### SUPPLIED MATERIAL
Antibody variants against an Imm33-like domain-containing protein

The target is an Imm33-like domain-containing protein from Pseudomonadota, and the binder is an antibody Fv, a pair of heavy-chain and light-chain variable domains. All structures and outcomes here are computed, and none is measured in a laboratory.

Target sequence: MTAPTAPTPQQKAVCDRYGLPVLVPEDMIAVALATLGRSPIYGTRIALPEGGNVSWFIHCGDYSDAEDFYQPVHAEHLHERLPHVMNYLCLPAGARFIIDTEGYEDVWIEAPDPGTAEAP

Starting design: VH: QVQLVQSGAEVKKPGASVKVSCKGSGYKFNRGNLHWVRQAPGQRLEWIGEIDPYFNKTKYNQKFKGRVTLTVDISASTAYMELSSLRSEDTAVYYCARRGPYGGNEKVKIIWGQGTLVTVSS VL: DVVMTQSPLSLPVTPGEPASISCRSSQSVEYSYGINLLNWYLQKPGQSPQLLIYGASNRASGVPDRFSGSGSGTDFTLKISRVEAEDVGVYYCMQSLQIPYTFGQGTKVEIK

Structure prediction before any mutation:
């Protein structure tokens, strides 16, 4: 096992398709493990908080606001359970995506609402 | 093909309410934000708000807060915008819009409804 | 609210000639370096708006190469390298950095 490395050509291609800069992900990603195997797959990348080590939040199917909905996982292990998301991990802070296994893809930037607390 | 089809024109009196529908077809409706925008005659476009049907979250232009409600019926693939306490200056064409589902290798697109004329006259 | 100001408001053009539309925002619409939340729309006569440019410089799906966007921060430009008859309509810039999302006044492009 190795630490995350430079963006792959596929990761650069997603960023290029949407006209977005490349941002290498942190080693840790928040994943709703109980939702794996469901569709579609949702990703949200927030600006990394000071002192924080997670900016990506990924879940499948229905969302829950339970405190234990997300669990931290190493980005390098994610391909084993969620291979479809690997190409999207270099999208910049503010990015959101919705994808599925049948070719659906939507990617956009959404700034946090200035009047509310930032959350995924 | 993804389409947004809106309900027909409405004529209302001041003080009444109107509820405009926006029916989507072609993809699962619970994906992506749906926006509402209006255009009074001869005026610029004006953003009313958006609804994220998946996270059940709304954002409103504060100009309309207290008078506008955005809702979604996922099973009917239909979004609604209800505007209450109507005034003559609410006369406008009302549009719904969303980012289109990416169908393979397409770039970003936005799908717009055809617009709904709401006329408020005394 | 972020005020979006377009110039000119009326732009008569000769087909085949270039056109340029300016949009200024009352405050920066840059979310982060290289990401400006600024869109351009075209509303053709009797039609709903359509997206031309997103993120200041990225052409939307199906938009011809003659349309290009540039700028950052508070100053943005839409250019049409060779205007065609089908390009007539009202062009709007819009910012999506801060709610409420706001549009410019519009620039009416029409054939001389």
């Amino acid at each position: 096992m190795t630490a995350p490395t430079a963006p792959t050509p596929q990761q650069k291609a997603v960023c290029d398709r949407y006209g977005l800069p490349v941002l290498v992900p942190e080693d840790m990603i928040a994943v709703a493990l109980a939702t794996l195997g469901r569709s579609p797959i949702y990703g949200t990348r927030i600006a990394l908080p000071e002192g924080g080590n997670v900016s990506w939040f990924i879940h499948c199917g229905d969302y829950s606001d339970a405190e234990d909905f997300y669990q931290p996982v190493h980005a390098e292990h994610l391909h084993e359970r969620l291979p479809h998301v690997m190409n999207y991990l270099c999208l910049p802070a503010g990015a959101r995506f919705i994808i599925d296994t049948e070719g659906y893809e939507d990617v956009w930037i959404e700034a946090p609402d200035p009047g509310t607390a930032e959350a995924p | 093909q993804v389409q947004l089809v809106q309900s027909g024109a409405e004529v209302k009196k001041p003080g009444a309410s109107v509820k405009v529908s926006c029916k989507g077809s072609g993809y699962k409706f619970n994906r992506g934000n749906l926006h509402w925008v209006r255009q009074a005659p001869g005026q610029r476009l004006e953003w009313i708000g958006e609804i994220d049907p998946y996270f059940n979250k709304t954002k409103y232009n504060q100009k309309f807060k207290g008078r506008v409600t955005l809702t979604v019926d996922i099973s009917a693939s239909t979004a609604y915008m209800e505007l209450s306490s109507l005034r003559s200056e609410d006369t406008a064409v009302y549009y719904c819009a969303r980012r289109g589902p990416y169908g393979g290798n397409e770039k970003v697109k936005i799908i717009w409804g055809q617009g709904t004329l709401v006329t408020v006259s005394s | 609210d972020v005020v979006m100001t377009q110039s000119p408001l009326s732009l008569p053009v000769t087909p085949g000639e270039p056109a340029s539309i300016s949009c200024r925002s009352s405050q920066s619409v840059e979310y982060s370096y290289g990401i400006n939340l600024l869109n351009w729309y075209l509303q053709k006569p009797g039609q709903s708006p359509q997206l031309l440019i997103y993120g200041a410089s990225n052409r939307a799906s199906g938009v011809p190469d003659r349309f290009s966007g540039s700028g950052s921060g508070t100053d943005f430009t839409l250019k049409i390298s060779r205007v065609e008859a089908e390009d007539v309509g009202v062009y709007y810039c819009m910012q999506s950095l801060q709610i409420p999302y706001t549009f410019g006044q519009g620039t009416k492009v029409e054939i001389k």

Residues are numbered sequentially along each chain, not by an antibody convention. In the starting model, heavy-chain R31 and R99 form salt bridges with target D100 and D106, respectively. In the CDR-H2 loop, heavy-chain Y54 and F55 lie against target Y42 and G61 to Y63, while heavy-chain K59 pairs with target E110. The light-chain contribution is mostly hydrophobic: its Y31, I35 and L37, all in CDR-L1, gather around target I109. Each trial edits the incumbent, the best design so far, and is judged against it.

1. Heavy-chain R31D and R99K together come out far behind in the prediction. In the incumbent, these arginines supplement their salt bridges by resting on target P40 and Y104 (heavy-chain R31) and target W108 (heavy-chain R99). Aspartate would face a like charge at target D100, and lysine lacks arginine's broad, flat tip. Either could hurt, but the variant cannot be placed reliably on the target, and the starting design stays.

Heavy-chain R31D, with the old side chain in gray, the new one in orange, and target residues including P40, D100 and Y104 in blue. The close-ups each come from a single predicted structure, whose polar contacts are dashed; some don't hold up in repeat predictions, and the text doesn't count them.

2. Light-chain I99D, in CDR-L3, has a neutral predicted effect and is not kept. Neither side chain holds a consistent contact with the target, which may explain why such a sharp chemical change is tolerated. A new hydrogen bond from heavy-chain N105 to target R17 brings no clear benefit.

### WHAT TO WORK ON
Every line in the data that holds the string "side" should be copied.

### FINAL ANSWER
Heavy-chain R31D, with the old side chain in gray, the new one in orange, and target residues including P40, D100 and Y104 in blue. The close-ups each come from a single predicted structure, whose polar contacts are dashed; some don't hold up in repeat predictions, and the text doesn't count them.
2. Light-chain I99D, in CDR-L3, has a neutral predicted effect and is not kept. Neither side chain holds a consistent contact with the target, which may explain why such a sharp chemical change is tolerated. A new hydrogen bond from heavy-chain N105 to target R17 brings no clear benefit.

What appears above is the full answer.